Date: February 25, 2021

 

/s/ Jean-Frédéric Viret

Jean-Frédéric Viret, Ph.D.

Chief Financial Officer


Exhibit 32.1

CERTIFICATIONS OF PRINCIPAL EXECUTIVE OFFICER AND PRINCIPAL FINANCIAL OFFICER

PURSUANT TO

18 U.S.C. SECTION 1350,

AS ADOPTED PURSUANT TO

SECTION 906 OF THE SARBANES-OXLEY ACT OF 2002

Pursuant to 18 U.S.C. Section 1350, as adopted pursuant to Section 906 of the Sarbanes-Oxley Act of 2002, the undersigned officers of Coherus BioSciences, Inc. (the “Registrant”) certify that the Registrant’s Annual Report on Form 10-K for the year ended December 31, 2020 (the “Report”) fully complies with the requirements of Section 13(a) or 15(d), as applicable, of the Securities Exchange Act of 1934, as amended, and the information contained in the Report fairly presents, in all material respects, the financial condition and results of operations of the Registrant.

 

Date: February 25, 2021

By:

/s/ Dennis M. Lanfear

Name:

Dennis M. Lanfear

Title:

President and Chief Executive Officer

Date: February 25, 2021

By:

/s/ Jean-Frédéric Viret

Name:

Jean-Frédéric Viret

Title:

Chief Financial Officer

A signed original of this written statement required by Rule 13a-14(b) of the Securities Exchange Act of 1934, as amended, and 18 U.S.C. Section 1350 has been provided to the Registrant and will be retained by the Registrant and furnished to the Securities and Exchange Commission or its staff upon request.

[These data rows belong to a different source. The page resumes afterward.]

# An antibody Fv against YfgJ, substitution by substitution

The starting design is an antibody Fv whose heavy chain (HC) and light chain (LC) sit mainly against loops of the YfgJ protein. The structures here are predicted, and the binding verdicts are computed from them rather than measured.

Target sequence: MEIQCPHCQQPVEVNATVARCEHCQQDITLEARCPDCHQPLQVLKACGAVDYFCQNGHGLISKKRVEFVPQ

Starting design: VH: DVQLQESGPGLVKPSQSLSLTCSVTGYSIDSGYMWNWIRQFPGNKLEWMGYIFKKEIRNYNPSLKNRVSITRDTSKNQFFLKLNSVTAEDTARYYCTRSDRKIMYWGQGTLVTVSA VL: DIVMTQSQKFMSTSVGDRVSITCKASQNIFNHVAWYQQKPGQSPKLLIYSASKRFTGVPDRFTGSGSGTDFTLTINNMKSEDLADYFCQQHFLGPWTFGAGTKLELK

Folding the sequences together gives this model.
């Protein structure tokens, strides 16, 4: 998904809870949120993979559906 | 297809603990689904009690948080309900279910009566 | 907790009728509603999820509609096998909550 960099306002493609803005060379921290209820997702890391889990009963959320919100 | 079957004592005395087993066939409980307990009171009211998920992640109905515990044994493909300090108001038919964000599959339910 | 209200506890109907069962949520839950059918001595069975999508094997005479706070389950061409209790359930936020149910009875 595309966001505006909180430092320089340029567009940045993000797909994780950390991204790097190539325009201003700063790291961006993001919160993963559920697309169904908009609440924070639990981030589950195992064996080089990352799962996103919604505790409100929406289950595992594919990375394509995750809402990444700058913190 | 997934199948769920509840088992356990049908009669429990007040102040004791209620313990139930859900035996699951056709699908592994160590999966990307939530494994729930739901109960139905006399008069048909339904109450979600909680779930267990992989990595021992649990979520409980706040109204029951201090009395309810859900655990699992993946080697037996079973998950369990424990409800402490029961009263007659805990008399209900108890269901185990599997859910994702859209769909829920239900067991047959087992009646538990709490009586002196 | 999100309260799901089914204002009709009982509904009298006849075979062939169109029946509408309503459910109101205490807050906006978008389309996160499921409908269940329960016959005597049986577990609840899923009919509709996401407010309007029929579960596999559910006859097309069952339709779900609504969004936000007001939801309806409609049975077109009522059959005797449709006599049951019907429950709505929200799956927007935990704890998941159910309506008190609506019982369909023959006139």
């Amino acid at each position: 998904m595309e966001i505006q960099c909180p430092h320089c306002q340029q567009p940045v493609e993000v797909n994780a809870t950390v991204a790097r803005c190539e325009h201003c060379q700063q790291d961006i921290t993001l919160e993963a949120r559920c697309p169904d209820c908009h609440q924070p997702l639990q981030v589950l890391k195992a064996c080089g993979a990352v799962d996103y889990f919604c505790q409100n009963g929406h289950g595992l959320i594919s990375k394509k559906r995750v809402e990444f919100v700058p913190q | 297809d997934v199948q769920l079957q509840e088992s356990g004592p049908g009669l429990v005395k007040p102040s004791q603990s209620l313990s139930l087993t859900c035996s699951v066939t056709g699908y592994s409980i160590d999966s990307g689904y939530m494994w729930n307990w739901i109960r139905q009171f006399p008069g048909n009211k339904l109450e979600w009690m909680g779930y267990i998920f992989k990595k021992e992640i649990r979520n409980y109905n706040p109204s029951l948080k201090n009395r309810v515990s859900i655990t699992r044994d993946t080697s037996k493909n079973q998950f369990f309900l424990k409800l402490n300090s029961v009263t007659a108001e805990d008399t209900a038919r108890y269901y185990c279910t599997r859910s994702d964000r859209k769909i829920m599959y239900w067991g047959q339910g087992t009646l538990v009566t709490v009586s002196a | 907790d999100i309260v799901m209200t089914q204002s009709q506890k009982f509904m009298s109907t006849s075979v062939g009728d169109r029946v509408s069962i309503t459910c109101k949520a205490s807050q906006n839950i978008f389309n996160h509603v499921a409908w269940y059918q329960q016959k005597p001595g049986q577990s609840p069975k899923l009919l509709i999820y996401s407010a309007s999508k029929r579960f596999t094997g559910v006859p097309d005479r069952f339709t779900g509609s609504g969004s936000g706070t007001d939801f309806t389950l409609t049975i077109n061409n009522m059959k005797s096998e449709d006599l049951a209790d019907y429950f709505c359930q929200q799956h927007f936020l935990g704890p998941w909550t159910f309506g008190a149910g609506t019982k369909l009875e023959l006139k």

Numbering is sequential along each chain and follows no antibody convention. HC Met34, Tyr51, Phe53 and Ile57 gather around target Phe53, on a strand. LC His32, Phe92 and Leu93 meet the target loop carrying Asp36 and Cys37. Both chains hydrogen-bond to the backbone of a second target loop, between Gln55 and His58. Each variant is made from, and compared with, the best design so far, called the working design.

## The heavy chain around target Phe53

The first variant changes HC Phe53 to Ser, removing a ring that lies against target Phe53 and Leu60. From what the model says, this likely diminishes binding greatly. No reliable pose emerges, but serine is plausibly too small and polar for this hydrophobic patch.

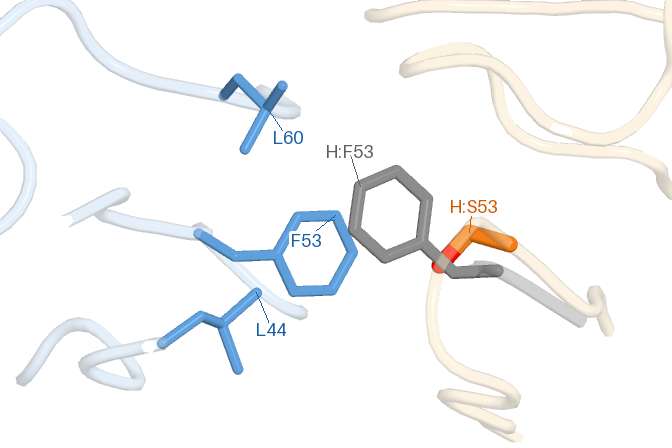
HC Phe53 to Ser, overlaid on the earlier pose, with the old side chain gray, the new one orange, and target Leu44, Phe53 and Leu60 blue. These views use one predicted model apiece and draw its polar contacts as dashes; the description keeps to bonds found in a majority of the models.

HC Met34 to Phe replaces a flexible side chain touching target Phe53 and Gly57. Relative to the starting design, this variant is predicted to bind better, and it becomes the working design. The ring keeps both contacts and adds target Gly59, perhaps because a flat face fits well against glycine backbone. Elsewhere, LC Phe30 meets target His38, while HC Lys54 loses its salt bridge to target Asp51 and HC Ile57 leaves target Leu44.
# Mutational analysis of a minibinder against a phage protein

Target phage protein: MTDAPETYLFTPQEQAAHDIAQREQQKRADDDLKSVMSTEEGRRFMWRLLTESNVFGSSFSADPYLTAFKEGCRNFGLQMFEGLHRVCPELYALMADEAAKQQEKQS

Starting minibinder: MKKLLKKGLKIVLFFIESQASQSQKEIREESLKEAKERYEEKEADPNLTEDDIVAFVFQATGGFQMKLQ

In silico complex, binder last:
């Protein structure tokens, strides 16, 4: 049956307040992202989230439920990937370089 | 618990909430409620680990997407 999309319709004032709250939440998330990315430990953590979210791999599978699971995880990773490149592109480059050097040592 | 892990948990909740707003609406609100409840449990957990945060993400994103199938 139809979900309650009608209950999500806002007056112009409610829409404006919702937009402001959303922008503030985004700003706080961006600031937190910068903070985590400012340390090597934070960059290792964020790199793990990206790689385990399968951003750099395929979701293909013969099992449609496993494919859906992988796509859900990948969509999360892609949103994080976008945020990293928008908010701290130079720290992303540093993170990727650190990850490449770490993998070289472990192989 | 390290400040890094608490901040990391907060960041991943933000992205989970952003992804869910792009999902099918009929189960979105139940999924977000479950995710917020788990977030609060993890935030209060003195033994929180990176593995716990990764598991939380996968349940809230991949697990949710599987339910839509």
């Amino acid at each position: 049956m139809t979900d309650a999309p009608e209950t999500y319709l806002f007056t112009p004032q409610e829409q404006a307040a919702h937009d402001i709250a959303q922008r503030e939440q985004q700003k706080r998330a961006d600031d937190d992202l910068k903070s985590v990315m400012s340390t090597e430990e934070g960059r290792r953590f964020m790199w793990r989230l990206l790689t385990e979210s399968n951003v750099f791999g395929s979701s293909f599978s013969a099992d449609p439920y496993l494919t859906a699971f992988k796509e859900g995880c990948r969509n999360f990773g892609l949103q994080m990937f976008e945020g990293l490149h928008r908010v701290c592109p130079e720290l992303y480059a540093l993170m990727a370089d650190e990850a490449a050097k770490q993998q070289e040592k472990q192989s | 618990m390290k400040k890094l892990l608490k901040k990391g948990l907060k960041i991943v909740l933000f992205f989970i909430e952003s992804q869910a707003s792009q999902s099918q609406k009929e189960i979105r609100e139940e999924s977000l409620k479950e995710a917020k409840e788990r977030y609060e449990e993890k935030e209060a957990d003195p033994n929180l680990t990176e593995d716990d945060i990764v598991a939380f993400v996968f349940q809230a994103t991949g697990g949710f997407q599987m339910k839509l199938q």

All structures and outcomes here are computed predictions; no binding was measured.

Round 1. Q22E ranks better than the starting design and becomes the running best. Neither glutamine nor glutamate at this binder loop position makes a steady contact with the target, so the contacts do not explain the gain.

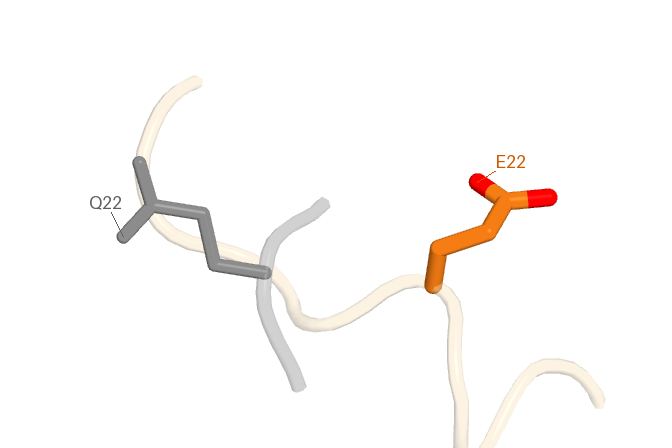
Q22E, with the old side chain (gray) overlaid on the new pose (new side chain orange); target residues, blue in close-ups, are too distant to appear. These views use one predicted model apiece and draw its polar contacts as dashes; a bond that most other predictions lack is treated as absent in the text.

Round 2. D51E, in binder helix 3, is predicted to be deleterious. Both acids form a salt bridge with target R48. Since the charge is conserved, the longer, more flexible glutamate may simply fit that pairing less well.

This certification accompanies the Form 10-K to which it relates, is not deemed filed with the Securities and Exchange Commission and is not to be incorporated by reference into any filing of the Registrant under the Securities Act of 1933, as amended, or the Securities Exchange Act of 1934, as amended, (whether made before or after the date of the Report), irrespective of any general incorporation language contained in such filing.